1. The Accelerated Drying Phase of Raw Materials in a Flash Dryer

Within the heat-transfer medium, particles are exposed to elevated temperatures and an air humidity of less than 100%. Within a very short timeframe, the particle surfaces are heated to the wet-bulb temperature of the drying medium. Consequently, the rate of moisture evaporation accelerates rapidly. After a certain period, the heat absorbed by the particles balances with the heat consumed by the evaporating moisture, thereby reaching a state of equilibrium. This phase is extremely brief, and the volume of moisture expelled is relatively small; the process then transitions into the constant-rate drying phase.

2. The Constant-Rate Drying Phase of Raw Materials in a Flash Dryer

During this phase, moisture evaporating from the particle surface is continuously replenished by moisture migrating from the interior of the particle to its surface, ensuring that the surface remains in a consistently wet state. At this juncture, both the drying rate and the surface temperature of the particles remain constant. The evaporation rate is directly correlated with the differences in water vapor concentration and temperature between the particle surface and the surrounding medium; the greater these differences, the faster the drying rate. Furthermore, the drying rate is influenced by the velocity of the airflow across the particle surface; a stagnant boundary layer of air—a "gas film"—invariably forms on the surface. Reducing the thickness of this gas film facilitates both moisture evaporation and heat exchange. Therefore, increasing the velocity of the airflow across the particle surface can effectively accelerate the drying process. As drying continues for a certain duration, the rate at which moisture diffuses from the particle's interior begins to fall below the rate of surface evaporation.
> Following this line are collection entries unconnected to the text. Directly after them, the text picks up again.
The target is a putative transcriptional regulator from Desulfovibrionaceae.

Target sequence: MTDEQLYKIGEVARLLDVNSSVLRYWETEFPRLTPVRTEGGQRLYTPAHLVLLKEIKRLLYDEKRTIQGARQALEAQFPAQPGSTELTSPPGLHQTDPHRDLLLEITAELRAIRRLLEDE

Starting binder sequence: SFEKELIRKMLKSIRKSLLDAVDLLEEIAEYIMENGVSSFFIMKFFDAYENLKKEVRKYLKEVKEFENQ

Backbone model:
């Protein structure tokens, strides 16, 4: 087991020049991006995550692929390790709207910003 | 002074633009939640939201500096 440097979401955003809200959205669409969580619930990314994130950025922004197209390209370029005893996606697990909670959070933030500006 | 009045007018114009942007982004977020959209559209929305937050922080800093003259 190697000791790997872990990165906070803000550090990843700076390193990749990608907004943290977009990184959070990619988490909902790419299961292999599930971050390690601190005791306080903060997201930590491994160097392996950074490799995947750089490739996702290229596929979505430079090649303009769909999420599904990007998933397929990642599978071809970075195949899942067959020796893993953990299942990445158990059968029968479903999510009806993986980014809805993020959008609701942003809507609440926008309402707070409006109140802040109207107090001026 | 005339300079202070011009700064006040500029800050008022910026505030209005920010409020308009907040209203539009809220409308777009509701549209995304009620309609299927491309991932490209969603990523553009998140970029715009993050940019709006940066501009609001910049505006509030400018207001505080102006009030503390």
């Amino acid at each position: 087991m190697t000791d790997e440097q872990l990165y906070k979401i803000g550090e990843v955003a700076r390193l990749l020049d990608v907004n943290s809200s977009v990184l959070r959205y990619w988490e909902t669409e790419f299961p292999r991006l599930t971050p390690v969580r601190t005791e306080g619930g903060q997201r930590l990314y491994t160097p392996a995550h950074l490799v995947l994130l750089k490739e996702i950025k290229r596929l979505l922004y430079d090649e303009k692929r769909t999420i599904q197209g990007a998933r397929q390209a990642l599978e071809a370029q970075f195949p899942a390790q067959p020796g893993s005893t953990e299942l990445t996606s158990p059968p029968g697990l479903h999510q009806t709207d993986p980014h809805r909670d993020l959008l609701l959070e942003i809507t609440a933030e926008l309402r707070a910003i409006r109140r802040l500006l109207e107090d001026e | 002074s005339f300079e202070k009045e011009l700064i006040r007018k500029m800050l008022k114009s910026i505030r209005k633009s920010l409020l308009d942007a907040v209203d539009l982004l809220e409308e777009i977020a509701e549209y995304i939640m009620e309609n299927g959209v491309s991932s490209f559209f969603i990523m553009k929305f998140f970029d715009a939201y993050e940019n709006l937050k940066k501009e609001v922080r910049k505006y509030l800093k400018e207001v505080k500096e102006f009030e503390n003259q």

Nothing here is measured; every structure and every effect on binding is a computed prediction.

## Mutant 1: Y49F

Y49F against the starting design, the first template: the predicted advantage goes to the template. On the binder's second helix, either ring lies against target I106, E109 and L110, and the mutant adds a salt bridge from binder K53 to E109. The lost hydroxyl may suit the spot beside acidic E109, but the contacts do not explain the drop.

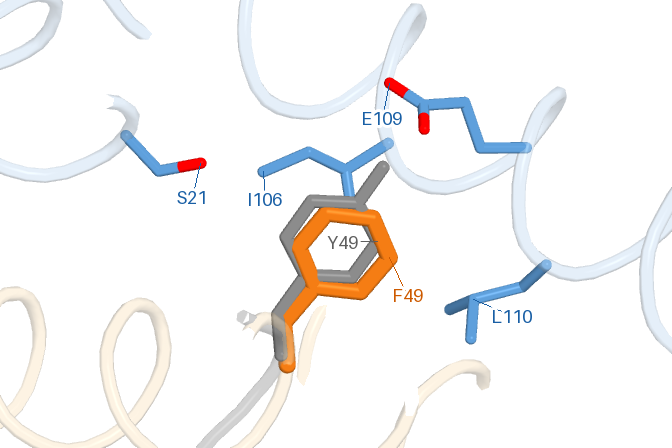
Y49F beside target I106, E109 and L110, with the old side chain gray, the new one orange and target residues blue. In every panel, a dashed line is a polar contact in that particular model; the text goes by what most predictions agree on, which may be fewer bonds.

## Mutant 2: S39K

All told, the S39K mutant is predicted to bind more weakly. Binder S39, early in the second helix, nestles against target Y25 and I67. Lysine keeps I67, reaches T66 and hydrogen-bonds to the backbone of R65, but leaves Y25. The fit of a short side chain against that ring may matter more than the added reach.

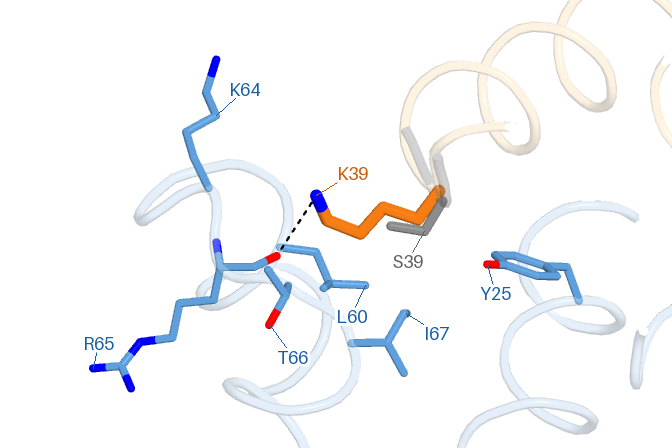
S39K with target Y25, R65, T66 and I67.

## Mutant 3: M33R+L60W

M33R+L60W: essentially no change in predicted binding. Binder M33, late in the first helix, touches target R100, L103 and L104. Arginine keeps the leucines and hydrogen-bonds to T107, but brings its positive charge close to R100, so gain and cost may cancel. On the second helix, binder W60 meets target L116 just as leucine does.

Consequently, the internal moisture can no longer fully saturate the surface to sustain surface evaporation, marking the transition to the subsequent drying phase.

3. The Decelerated Drying Phase of Raw Materials in a Flash Dryer

Once the evaporation rate reaches a certain threshold, the internal moisture within the particles becomes insufficient to keep the entire surface saturated. The area of ​​the wet surface gradually diminishes, causing the drying rate to progressively decline. During this phase, both the volume of evaporation and the rate of heat consumption decrease significantly. The surface temperature of the particles rises above the wet-bulb temperature of the drying medium and continues to climb, while the temperature differential between the particles and the drying medium gradually narrows until the two temperatures are nearly or exactly equal.
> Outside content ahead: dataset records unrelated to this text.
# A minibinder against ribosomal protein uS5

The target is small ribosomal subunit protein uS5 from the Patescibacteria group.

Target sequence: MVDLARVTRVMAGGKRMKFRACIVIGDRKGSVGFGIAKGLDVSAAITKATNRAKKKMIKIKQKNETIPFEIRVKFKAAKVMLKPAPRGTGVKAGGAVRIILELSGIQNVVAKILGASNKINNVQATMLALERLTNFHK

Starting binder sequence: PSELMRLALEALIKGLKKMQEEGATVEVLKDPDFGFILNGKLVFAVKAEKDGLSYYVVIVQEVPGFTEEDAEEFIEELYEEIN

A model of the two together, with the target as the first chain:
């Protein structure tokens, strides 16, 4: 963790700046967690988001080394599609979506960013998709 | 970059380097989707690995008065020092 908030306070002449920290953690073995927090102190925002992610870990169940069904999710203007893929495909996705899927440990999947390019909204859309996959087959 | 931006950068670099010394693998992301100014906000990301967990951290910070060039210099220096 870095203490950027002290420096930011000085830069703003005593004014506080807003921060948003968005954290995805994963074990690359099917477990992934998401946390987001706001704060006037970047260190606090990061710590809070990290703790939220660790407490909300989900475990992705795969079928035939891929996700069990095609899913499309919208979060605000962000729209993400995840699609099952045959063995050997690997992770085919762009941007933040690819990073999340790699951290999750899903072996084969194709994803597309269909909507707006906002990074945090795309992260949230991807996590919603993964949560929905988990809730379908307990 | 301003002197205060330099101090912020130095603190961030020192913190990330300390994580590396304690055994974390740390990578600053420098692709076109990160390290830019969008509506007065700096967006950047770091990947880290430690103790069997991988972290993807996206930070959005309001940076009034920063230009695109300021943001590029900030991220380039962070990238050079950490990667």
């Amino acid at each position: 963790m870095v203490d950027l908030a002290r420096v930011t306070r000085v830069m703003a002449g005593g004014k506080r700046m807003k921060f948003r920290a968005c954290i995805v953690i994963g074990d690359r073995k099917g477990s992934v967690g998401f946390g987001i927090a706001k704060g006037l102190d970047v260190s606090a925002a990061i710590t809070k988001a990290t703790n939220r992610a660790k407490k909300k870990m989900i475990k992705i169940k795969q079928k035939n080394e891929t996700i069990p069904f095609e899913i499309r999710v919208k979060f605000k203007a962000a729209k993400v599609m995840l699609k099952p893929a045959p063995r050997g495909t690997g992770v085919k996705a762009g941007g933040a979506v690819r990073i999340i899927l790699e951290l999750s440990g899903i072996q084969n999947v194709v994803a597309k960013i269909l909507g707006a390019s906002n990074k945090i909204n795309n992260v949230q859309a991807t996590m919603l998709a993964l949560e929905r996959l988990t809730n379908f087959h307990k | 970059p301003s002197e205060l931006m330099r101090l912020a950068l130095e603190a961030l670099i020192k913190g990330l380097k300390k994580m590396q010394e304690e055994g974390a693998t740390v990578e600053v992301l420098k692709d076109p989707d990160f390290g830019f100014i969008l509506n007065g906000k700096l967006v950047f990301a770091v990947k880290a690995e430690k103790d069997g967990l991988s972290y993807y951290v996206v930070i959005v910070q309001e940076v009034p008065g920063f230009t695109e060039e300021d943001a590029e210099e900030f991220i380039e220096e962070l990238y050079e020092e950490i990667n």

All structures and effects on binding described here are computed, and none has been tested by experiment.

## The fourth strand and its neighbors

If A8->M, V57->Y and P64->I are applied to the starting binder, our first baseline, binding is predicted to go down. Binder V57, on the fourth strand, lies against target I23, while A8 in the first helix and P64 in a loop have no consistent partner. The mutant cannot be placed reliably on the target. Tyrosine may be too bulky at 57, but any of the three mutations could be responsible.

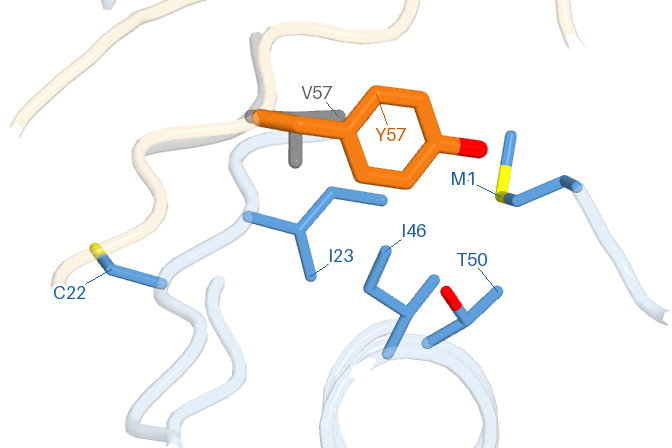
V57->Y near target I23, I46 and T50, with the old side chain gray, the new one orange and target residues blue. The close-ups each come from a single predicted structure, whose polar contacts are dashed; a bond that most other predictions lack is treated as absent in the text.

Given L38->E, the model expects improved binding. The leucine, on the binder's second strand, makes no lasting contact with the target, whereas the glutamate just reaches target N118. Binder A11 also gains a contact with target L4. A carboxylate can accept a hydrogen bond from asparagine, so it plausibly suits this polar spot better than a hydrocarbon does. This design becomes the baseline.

4. The Equilibrium Phase of Raw Materials in a Flash Dryer

At this stage, the rate of moisture absorption by the particle surface reaches equilibrium with the rate of evaporation. Consequently, the drying rate drops to zero. The residual moisture remaining within the particles constitutes the "final moisture content"; typically, this level should not fall below the equilibrium moisture content required for safe storage. In a rotary flash dryer, the dried material particles are typically fine, and their residence time within the drying chamber is extremely brief—generally ranging from just 1 to 3 seconds. Consequently, during the constant-rate drying phase of the particles, their surface temperature corresponds to the wet-bulb temperature of the drying medium. The use of a rotary flash dryer ensures a uniform particle size distribution of the raw materials, thereby facilitating the maintenance of product quality.